Méthylome du sang total : à la recherche de nouveaux marqueurs biologiques du syndrome de Cushing
R. Armignacco*a (Dr), A. Septiera (Mlle), F. Beuschleinb (Pr), K. Perlemoinea (Mme), C. Gasparc (Mlle), J. Bertheratd (Pr), G. Assiéd (Pr)
a Institut Cochin, INSERM U1016, CNRS UMR 8104, Université Paris Descartes, Sorbonne Paris Cité, Paris, FRANCE ; b Medizinische Klinik und Poliklinik IV, Klinikum der Universität München, Munich, ALLEMAGNE ; c Plateforme P3S UMS Omique US29, Sorbonne Université, Paris, FRANCE ; d Institut Cochin, INSERM U1016, CNRS UMR 8104, Université Paris Descartes, Sorbonne Paris Cité; Centre de référence des maladies rares de la surrénale, Paris, FRANCE
* roberta.armignacco@inserm.fr
Le diagnostic du syndrome de Cushing repose essentiellement sur les dosages hormonaux. Or parfois le diagnostic positif est difficile, des nouveaux marqueurs d’hypercortisolisme facilement mesurables pourraient l’améliorer. Comme montré par des études antérieures, des marques épigénétiques associées au stress sont mesurables dans le sang total par le profil de méthylation d’ADN leucocytaire.
Objectif :
Analyser le profil de méthylation de patients avec syndrome de Cushing avant et après correction d’hypercortisolisme pour l’identification de biomarqueurs spécifiques.
Matériel et Méthodes :
Huits patients avec syndrome de Cushing hypophysaire franc ont été inclus. Chacun dispose d’une couple d’échantillons sanguins, l’un prélevé avant la chirurgie hypophysaire et l’autre prélevé plusieurs mois après, pour l’extraction de l’ADN leucocytaire. Le méthylome a été généré par puce Infinium®MethylationEPIC BeadChip (Illumina, 850k sondes). Les niveaux de méthylation ont été générés avec logiciel GenomeStudio(Illumina, version 2011.1). L’analyse bioinformatique a été réalisée avec logiciel R (version 3.4.4), principalement par clustering non supervisé (Hclust).
Résultats :
Le clustering non supervisé des données de méthylome montre une répartition des 16 échantillons en 8 paires, chacune correspondant à un individu (près/post chirurgie).

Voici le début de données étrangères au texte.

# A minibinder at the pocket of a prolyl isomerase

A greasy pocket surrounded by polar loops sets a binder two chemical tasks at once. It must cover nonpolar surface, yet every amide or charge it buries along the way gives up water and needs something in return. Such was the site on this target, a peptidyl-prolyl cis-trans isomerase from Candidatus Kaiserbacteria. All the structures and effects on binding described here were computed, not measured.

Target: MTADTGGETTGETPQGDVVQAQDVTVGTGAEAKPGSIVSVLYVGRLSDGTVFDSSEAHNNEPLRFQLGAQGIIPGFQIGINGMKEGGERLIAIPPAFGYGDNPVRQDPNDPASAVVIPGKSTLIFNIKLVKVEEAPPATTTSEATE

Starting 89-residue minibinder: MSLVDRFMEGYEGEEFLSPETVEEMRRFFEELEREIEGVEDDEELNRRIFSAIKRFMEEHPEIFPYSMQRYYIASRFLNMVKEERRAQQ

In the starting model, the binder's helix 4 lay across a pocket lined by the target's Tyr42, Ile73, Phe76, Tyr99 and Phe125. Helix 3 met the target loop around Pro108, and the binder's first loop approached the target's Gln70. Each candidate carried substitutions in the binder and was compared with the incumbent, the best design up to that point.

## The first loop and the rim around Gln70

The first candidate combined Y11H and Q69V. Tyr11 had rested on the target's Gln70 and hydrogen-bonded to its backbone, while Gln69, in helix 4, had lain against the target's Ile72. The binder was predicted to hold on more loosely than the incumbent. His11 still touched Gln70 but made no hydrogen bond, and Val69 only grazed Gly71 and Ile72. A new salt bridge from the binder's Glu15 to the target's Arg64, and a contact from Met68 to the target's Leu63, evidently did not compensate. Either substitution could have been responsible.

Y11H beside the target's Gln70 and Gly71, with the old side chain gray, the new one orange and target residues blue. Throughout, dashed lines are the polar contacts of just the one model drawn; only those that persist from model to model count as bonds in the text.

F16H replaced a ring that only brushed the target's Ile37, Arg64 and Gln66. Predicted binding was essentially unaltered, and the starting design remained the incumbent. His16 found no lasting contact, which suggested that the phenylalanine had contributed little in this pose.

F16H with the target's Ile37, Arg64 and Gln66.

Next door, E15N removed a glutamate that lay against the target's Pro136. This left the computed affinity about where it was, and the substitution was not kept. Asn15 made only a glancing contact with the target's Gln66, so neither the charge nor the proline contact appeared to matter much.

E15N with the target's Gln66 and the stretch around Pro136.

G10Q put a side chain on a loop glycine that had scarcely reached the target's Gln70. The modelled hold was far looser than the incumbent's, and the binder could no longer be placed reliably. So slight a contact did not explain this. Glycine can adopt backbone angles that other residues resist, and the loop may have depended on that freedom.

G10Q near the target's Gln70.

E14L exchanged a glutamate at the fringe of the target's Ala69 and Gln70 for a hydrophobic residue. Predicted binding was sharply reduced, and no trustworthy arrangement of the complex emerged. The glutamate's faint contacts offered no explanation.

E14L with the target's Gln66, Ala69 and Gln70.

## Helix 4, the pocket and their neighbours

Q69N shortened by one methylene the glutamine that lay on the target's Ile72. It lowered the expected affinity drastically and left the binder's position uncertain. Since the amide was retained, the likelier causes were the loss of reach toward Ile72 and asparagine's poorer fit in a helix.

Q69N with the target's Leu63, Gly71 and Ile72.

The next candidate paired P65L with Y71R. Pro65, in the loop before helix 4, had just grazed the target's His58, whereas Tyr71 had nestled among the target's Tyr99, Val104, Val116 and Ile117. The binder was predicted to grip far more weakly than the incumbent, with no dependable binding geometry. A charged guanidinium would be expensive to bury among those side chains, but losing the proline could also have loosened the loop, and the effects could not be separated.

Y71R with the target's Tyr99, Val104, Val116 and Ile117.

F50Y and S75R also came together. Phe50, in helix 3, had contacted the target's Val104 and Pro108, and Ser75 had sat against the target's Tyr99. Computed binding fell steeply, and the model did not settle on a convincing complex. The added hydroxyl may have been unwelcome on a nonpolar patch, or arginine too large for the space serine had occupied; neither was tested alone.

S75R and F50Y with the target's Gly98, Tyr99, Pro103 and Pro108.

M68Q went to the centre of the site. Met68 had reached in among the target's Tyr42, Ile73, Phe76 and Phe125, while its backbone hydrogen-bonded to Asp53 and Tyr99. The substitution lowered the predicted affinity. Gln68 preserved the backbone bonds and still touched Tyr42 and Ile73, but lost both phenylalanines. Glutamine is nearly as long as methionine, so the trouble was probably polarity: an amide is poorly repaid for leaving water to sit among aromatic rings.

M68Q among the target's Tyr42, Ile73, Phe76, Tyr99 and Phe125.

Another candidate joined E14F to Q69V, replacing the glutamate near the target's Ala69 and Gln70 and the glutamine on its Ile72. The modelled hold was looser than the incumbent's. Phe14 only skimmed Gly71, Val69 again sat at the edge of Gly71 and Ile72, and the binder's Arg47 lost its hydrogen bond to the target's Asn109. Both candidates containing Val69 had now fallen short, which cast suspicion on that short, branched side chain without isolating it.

Pour 7 patients sur 8 (p=0,035), une signature d’hyperméthylation est identifiée, associée spécifiquement au statut d’hypercortisolisme, correspondant à des sondes réparties sur plusieurs régions du génome.
Conclusions :
Nos résultats préliminaires montrent l’existence d’une signature épigénétique spécifique de l’hypercortisolisme dans le sang, qui doit être confirmée sur une cohorte plus large. En particulier, il faudra tester la valeur de cette signature sur d’autres étiologies d’hypercortisolisme, et sur des niveaux modestes d’hypercortisolisme.
L’auteur n’a pas transmis de déclaration de conflit d’intérêt.